To ensure that the most important problems are studied, industry should assist in research problem formulations. Industry can also propose benchmarking tests which can be used to compare competing approaches to logic control problems. A third-party neutral evaluation of new approaches compared with existing techniques, or comparing competing new approaches, would help ease the reluctance of end-users to adopt new technologies. In addition, there may be much to learn from how other industries address the problems of logic control and coordination. In particular, it was noted that the aerospace and rail transportation industries also deal with the control of large, distributed, complex systems. Standard interfaces can also lower the barrier of entry for new technologies to be adopted--with interoperable systems, a complete solution would not need to be provided by each vendor.
Cultural changes in both industry and academia can also help to overcome the barriers. Many manufacturing companies focus their limited research resources on product development rather than on manufacturing processes. In order to stay competitive, it is recognized that the product design must be superior, but many firms are satisfied with ``adequate'' manufacturing. In addition, in when a time or budget crunch arises, research projects often take a back seat to getting a new line up and running. Stronger management support of research in manufacturing processes would be helpful in overcoming barriers.

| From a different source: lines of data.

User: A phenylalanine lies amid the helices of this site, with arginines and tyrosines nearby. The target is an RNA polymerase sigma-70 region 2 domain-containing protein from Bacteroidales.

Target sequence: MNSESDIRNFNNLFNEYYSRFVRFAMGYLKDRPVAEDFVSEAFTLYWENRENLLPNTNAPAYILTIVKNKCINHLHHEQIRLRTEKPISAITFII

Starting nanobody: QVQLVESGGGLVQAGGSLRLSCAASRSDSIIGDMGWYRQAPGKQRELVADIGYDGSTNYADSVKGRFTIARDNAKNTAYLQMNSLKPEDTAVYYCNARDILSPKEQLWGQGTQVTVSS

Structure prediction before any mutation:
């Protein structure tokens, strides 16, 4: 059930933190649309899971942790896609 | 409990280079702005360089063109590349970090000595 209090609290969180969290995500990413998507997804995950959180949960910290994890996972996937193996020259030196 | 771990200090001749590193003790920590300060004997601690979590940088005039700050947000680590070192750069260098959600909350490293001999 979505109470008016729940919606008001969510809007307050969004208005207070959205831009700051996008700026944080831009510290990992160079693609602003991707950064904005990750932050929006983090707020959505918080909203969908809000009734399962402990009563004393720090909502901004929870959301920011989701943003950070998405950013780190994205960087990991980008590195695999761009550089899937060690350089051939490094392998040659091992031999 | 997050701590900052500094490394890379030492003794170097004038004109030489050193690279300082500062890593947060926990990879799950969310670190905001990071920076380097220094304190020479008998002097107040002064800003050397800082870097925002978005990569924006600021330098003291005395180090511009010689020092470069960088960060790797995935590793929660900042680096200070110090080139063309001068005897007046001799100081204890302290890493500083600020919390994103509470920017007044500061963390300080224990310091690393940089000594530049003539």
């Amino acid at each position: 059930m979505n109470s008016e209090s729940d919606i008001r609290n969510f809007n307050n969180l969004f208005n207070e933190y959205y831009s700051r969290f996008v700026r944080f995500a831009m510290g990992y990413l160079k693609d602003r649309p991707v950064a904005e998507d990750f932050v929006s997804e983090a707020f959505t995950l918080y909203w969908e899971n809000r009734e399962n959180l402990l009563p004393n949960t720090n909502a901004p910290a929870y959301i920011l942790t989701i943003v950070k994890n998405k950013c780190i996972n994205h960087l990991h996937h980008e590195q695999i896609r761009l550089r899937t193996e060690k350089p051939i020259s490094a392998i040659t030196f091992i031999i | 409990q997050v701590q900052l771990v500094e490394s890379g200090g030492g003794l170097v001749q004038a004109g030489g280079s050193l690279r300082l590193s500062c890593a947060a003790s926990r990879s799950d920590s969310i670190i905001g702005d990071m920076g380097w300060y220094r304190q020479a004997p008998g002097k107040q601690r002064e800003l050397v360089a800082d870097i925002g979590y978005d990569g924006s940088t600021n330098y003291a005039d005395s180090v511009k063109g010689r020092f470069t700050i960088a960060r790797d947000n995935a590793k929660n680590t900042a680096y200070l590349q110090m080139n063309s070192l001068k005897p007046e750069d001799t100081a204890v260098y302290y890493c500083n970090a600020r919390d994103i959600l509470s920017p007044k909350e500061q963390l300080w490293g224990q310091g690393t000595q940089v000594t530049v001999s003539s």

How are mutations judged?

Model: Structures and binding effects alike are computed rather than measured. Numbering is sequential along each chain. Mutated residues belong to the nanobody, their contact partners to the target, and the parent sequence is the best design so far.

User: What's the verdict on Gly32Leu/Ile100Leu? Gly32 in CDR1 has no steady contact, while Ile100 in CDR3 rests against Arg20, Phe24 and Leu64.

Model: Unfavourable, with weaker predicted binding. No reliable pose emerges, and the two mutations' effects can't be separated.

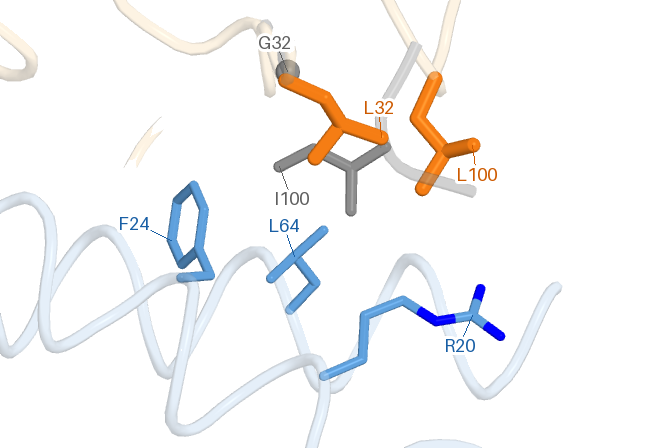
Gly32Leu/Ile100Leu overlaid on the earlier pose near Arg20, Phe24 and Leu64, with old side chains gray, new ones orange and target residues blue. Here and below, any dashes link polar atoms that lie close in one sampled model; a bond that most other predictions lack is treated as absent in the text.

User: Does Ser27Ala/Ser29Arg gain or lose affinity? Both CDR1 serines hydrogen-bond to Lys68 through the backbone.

There was a sense among many participants that academia does not reward industrial project-specific research solutions to the same extent that theoretical research is rewarded. On the other hand, it was noted that these attitudes are changing--many universities consider industrial collaborations to be important and valuable. Government funding, such as through NIST projects, can also help overcome the barriers to collaboration.
Topics for future research include improving logic control software design and implementation through integrated diagnostics, better human-machine interfaces, validation, and automatic code generation. As distributed control becomes more popular in implementations, design and analysis techniques for distributed logic control systems will be needed. Effective compositional methods for distributed control systems are lacking--distribution of control functionality often increases the overall complexity. For example, a system with 25,000 I/O points, when implemented in a distributed fashion, often ends up consisting of four systems with 5,000 I/O points each and one system with 22,000 points. Modular control design is also increasing in importance. The most important research issues are at the interfaces or interlocks between different control modules. Specification, modeling, and analysis of these interlocks remains an open area of research.
Jim Mooney from Comaupico has contributed an industrial application that can be used as a benchmarking problem for logic control design approaches. The application, called OP 790, is a stand-alone automatic station. It consists of the conveyor devices for trafficking and locating a pallet, a bolt feeder, the tooling for selecting a separator plate from one of four stacks and placing it on the pump casting, and the tooling for the powerhead spindles. Complete specifications for the logic controller for this station have been provided by Comaupico and are linked from the workshop web page.
The workshop provided an excellent forum for industry and academia to meet together and discuss the challenges in logic control for manufacturing systems. Participants came away from the workshop with a new appreciation for both the challenges and opportunities in this important area. The follow-on activities--articles, conference sessions, future workshops--will expand the reach of the discussions, and continue to build industry-university collaborative relationships.